▶ What the task requires: Check each line of the material below, and copy it if it holds the string "could".

□ □ □ □

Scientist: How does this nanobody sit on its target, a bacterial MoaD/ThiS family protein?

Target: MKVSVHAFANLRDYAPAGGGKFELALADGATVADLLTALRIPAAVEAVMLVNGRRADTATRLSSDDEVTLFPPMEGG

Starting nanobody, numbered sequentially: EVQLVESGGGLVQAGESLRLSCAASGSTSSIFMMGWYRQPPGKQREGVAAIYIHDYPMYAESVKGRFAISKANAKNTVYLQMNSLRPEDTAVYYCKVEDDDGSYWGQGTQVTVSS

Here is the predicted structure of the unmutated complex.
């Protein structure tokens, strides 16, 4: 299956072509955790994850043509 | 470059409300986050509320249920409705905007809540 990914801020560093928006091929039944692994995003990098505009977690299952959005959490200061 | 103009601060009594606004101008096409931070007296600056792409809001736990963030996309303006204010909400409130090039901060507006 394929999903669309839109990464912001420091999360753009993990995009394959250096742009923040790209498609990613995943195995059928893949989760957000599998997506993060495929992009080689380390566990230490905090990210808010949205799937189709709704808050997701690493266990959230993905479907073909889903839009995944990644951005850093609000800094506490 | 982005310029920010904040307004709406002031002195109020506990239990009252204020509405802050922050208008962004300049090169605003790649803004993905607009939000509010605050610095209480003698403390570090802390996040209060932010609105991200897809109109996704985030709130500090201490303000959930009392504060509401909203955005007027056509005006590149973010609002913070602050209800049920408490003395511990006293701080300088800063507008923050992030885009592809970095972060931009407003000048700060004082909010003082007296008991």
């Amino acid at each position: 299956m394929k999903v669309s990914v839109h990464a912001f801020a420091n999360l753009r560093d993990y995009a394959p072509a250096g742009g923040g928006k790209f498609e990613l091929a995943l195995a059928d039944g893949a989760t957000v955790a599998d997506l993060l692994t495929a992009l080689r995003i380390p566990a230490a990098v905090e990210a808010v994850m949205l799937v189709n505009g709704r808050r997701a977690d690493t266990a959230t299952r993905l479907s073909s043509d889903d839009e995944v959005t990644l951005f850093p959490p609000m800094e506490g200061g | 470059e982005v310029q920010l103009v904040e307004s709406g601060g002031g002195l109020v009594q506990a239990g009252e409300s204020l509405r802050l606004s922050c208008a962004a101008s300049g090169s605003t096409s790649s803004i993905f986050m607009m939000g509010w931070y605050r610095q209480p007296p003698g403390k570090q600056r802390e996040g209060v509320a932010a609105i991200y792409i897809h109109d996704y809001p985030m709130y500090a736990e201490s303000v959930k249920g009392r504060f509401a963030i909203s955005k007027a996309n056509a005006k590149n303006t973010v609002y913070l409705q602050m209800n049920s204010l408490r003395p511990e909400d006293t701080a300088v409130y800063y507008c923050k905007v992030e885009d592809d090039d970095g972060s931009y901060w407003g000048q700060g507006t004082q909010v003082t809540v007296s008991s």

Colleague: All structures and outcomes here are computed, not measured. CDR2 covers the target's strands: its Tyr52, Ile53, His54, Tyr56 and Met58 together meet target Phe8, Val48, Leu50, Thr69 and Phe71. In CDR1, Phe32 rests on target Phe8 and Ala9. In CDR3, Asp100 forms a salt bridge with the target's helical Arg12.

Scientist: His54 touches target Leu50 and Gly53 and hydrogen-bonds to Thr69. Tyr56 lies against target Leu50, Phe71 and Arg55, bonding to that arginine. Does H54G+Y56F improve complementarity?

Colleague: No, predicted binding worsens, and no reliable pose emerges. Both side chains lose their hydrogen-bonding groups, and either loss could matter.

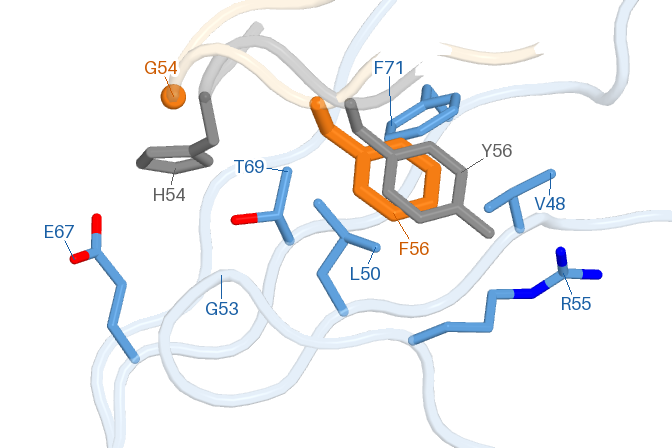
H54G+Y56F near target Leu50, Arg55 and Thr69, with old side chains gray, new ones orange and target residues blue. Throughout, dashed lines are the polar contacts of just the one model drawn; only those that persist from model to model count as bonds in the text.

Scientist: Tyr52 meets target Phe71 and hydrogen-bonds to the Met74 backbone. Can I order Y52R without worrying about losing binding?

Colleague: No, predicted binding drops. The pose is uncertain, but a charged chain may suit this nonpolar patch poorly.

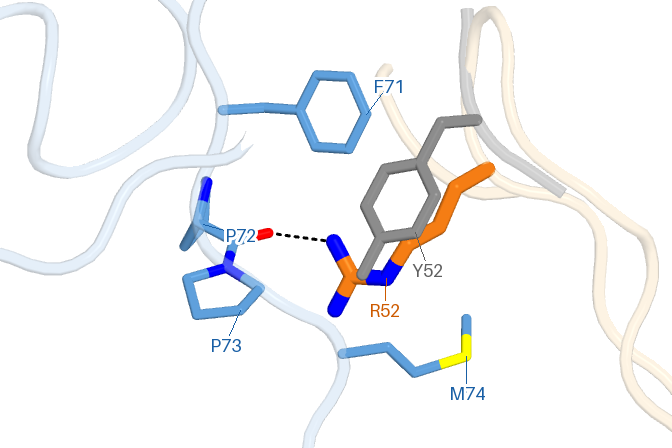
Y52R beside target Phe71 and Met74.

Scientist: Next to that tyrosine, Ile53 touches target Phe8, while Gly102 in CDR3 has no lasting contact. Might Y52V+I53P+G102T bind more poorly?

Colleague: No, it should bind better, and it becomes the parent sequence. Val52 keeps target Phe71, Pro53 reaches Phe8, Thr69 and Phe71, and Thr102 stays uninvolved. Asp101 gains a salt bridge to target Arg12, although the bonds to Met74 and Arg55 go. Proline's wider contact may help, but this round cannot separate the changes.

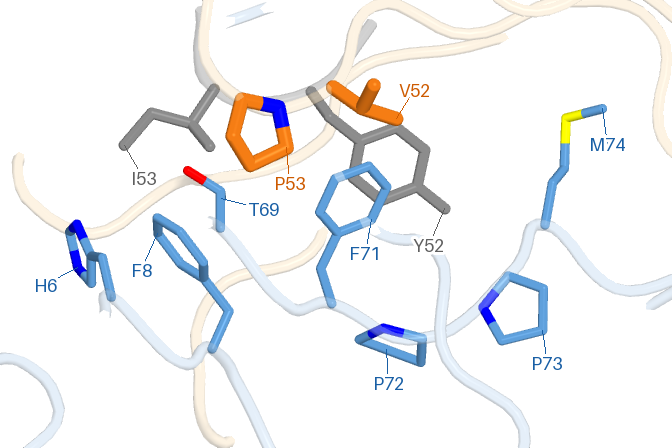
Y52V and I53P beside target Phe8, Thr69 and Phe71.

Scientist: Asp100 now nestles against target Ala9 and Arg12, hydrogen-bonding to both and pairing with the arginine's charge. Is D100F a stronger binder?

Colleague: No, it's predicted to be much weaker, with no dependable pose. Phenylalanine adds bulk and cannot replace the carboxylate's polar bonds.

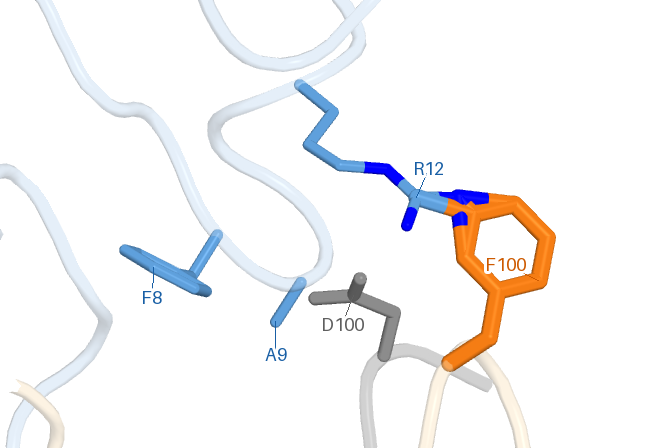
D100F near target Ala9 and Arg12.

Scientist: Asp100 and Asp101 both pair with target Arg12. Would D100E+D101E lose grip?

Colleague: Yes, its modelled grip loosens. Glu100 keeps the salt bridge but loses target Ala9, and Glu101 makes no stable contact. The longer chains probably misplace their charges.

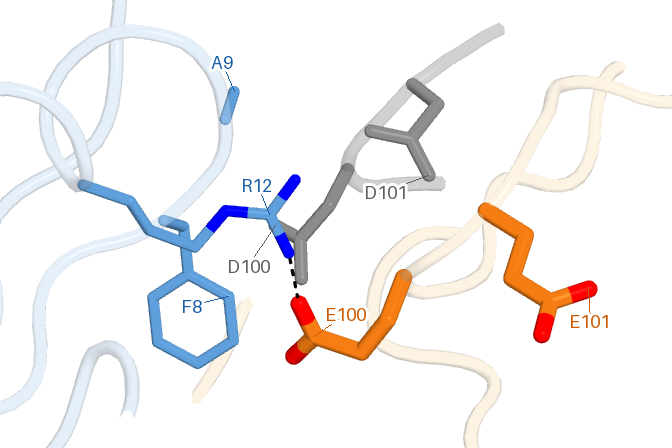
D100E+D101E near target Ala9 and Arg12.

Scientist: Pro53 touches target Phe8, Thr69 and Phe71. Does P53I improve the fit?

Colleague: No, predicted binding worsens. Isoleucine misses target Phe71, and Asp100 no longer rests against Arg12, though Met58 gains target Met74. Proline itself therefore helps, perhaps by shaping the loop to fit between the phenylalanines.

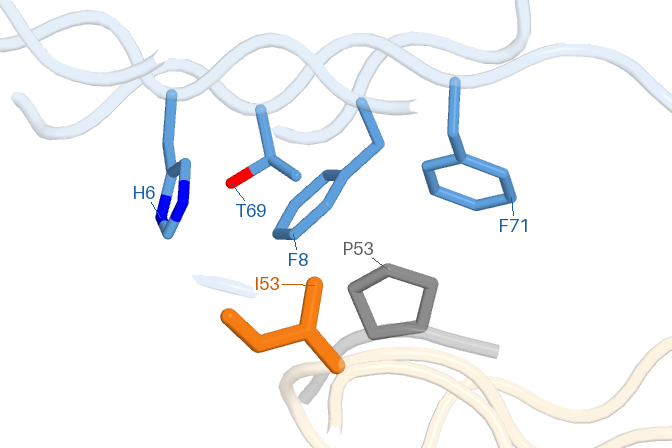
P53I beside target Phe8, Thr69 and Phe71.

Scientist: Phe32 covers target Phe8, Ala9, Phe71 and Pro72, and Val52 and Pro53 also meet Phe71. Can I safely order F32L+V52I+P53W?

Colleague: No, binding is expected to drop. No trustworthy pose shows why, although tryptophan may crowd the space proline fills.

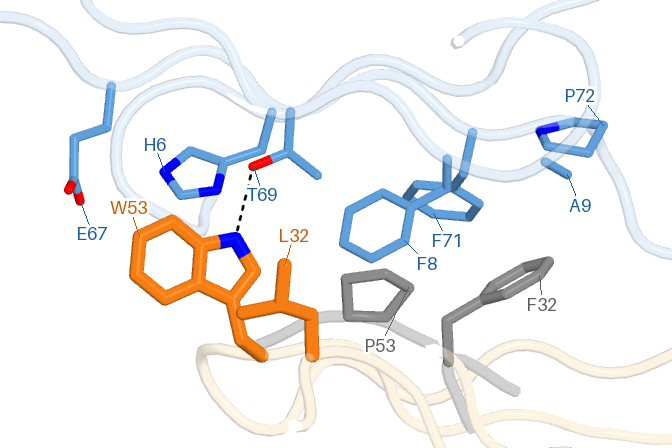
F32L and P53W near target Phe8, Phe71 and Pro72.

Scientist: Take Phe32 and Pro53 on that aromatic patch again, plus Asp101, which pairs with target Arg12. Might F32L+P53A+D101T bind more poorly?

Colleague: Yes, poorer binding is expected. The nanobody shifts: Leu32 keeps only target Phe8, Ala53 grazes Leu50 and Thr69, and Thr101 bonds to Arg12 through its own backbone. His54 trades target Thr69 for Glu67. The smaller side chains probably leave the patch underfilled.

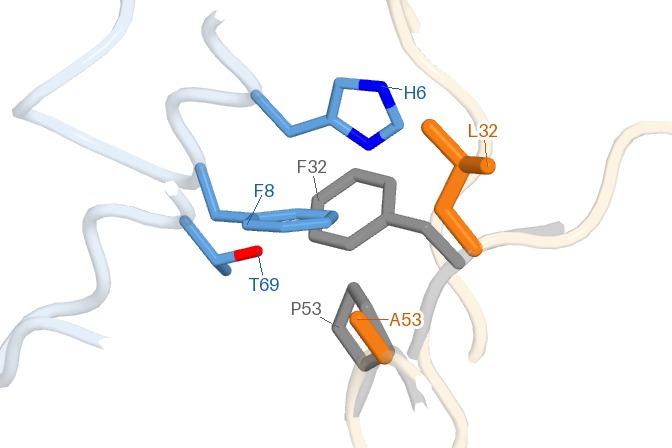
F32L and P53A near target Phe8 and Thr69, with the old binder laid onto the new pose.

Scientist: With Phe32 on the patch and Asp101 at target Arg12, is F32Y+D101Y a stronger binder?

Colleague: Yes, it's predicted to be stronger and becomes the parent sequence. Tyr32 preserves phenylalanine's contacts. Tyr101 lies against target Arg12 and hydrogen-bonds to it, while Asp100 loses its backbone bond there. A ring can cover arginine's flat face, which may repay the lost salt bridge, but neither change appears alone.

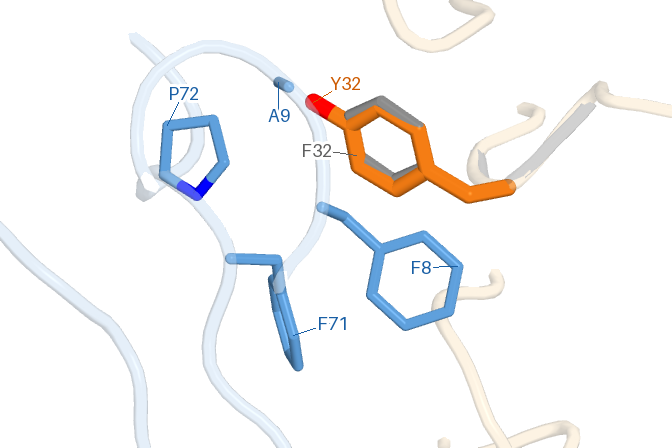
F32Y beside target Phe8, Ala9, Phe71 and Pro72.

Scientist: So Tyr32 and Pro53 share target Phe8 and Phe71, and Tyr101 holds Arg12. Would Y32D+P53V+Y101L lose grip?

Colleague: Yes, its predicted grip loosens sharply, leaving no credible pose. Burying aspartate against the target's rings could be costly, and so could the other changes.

□ □ □ □

▶ Response:
Colleague: No, predicted binding worsens, and no reliable pose emerges. Both side chains lose their hydrogen-bonding groups, and either loss could matter.
Colleague: Yes, its predicted grip loosens sharply, leaving no credible pose. Burying aspartate against the target's rings could be costly, and so could the other changes.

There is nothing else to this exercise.